2. Add 30 ul FLT to the tube of FLB and mix well.

3. Flip back the MinION lid and slide the priming port cover clockwise so that the priming port is visible.

IMPORTANT: Care must be taken when drawing back buffer from the flow cell. The array of pores must be covered by buffer at all times. Removing more than 20-30µL risks damaging the pores in the array.

1. After opening the priming port, check for small bubble under the cover. Draw back a small volume to remove any bubble (a fewµLs):
   • Set a P1000 pipette to 200µL
   • Insert the tip into the priming port
   • Turn the wheel until the dial shows 220-230µL, or until you can see a small volume of buffer entering the pipette tip.

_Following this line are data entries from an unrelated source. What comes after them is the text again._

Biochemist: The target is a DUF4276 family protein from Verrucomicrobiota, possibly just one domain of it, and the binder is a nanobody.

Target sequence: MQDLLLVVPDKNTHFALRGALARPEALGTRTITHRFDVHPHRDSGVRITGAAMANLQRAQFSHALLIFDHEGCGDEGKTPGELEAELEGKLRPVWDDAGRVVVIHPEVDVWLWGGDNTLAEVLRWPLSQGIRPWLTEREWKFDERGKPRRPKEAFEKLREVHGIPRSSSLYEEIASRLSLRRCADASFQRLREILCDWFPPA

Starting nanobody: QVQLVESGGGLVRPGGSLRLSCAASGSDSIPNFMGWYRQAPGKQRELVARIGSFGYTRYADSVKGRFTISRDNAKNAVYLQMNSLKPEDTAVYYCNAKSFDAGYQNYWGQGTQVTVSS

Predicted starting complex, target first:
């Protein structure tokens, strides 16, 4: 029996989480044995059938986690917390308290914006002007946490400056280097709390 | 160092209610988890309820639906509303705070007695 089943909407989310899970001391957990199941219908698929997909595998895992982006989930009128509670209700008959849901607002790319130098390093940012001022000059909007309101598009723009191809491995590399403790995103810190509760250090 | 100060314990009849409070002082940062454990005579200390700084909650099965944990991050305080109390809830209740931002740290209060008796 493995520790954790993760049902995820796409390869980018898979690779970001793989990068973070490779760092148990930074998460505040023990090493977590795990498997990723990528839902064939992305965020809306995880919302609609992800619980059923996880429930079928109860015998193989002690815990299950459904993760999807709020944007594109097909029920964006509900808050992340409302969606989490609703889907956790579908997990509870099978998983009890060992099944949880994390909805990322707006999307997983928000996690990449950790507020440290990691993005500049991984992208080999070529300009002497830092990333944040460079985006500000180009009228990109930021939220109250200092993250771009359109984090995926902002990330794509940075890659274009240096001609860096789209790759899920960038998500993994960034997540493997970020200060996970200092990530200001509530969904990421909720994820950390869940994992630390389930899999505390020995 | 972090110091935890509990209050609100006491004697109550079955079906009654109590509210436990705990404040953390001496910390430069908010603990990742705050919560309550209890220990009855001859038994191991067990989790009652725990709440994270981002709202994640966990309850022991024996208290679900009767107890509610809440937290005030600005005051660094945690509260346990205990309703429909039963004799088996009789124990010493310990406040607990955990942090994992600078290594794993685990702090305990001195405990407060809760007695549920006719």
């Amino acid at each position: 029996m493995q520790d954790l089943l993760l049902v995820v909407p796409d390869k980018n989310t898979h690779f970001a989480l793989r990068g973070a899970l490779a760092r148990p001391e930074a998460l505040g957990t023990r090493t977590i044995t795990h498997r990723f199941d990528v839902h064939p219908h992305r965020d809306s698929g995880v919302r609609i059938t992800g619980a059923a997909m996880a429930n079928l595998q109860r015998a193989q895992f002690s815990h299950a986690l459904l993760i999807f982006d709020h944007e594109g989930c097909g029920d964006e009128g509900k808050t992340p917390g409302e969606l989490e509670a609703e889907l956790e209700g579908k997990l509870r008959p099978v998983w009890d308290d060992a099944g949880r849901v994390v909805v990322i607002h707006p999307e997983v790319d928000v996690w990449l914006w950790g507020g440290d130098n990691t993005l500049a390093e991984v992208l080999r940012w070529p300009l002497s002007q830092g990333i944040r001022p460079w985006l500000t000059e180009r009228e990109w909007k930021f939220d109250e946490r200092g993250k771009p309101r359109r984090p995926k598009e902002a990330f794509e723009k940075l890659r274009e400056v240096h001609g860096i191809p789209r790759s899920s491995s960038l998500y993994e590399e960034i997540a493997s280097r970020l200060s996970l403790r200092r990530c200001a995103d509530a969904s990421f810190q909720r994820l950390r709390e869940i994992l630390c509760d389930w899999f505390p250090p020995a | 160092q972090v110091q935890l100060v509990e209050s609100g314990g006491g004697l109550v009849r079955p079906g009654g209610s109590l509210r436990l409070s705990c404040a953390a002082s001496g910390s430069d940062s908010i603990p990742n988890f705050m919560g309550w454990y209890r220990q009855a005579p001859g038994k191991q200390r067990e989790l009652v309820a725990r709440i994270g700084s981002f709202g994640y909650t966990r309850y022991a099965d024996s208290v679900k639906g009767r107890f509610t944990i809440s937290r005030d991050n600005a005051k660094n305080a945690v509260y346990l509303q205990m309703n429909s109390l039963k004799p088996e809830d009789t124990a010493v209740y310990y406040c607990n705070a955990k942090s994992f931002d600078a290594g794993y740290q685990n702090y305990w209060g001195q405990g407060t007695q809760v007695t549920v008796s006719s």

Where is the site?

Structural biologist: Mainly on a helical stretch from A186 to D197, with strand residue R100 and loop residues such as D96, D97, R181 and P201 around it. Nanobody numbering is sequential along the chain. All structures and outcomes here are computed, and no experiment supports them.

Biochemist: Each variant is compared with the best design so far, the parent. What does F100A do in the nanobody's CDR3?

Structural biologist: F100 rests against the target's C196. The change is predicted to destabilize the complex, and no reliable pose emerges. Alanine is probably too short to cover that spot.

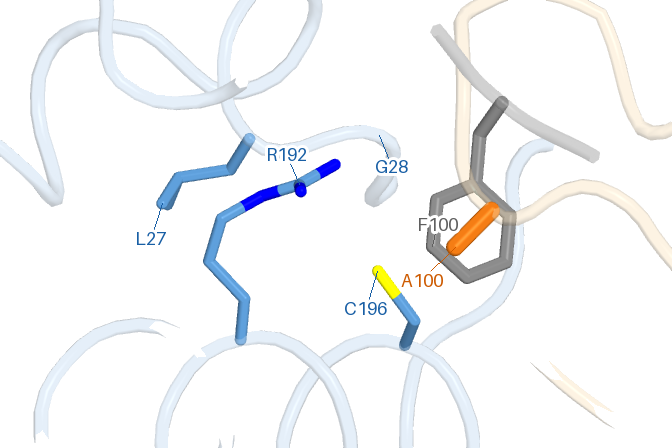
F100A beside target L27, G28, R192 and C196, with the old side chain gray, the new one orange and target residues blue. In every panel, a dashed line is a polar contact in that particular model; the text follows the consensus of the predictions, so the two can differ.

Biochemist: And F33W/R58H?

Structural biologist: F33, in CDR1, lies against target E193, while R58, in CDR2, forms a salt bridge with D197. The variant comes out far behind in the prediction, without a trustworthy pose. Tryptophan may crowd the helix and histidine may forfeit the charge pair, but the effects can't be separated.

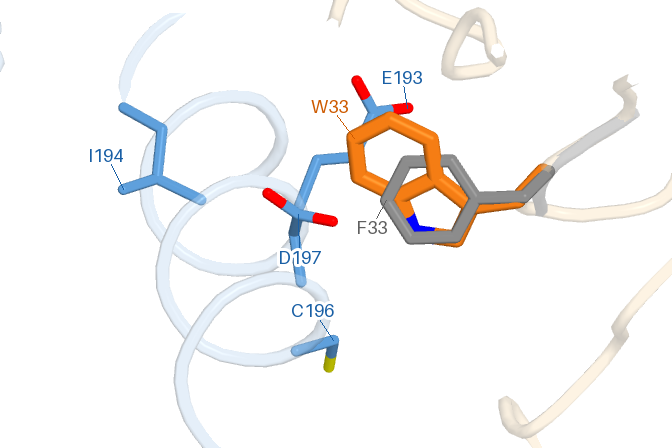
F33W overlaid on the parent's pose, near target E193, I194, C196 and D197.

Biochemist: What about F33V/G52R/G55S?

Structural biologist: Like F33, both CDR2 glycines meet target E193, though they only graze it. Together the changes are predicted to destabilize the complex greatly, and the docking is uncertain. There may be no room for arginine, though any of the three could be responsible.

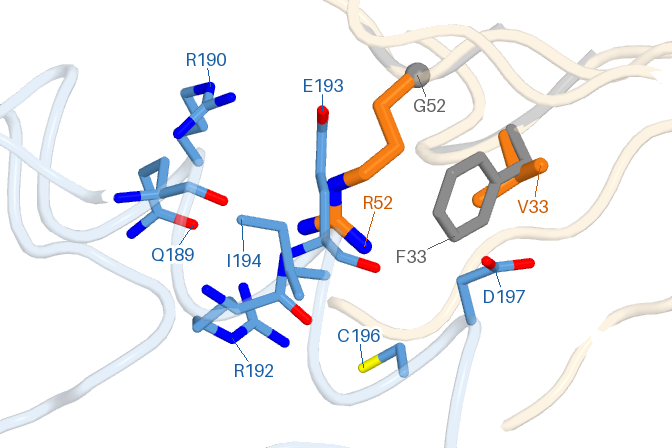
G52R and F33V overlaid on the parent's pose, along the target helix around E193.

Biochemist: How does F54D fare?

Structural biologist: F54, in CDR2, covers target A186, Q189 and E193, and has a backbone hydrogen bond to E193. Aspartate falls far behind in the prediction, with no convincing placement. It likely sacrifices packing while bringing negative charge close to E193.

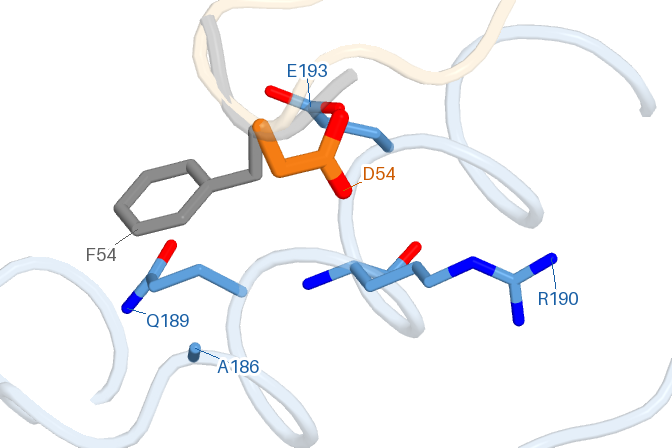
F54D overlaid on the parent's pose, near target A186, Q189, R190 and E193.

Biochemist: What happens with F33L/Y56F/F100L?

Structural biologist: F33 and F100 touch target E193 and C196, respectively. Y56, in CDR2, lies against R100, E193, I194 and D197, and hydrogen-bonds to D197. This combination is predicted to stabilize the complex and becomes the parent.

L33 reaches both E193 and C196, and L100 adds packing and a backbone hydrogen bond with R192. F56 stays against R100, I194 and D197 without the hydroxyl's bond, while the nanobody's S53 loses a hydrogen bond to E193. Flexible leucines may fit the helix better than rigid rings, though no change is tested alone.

2. Load 800µL of FLB plus FLT into the flow cell via the priming port, using the dial-down method described in step 5, avoiding the introduction of air bubbles.

3. Wait for 5 minutes.

4. In a new tube prepare the library dilution for sequencing:

   Reagent	Volume
   SQB	37.5µL
   LB	25.5µL
   Library (~30ng)	12µL
   Total	75µL

5. Gently lift the SpotON sample port cover to make the SpotON sample port accessible.

6. Load 200µL of the priming mix into the flow cell via the priming port (NOT the SpotON sample port), avoiding the introduction of air bubbles.

7. Mix the prepared library gently by pipetting up and down just prior to loading.

8. Add 75µL of the prepared library to the flow cell via the SpotON sample port in a dropwise fashion. Ensure each drop siphons into the port before adding the next.

9. Gently replace the SpotON sample port cover, making sure the bung enters the SpotON port, close the priming port and replace the MinION lid.

10. Double–click the MinKNOW icon located on the desktop to open the MinKNOW GUI.

11. If your MinION was disconnected from the computer, plug it back in.

12. Choose the following flow cell type from the selector box:

    • FLO-MIN106 : R9.4.1 flowcell

13. Then mark the flow cell as Selected.

14. Click the New Experiment button at the bottom left of the GUI.

15. On the New experiment popup screen, select the running parameters for your experiment from the individual tabs:

    • Experiment

      Name the run in the experiment field, leave the sample field blank.

    • Kit

      Selection LSK109 as there is no option for native barcoding (NBD104)

    • Run Options

      Set the run length, usually 1-2 hours.

    • Basecalling

      Leave basecalling turned on and check the HAC (high accuracy model) is selected

    • Output

      The number of files that MinKNOW will write to a single folder. By default this is set to 4000

16. Click Start run.

17. Allow the script to run to completion.

18. The MinKNOW Experiment page will indicate the progression of the script; this can be accessed through the Experiment tab that will appear at the top right of the screen

19. Monitor the Message panel on the right hand side for errors.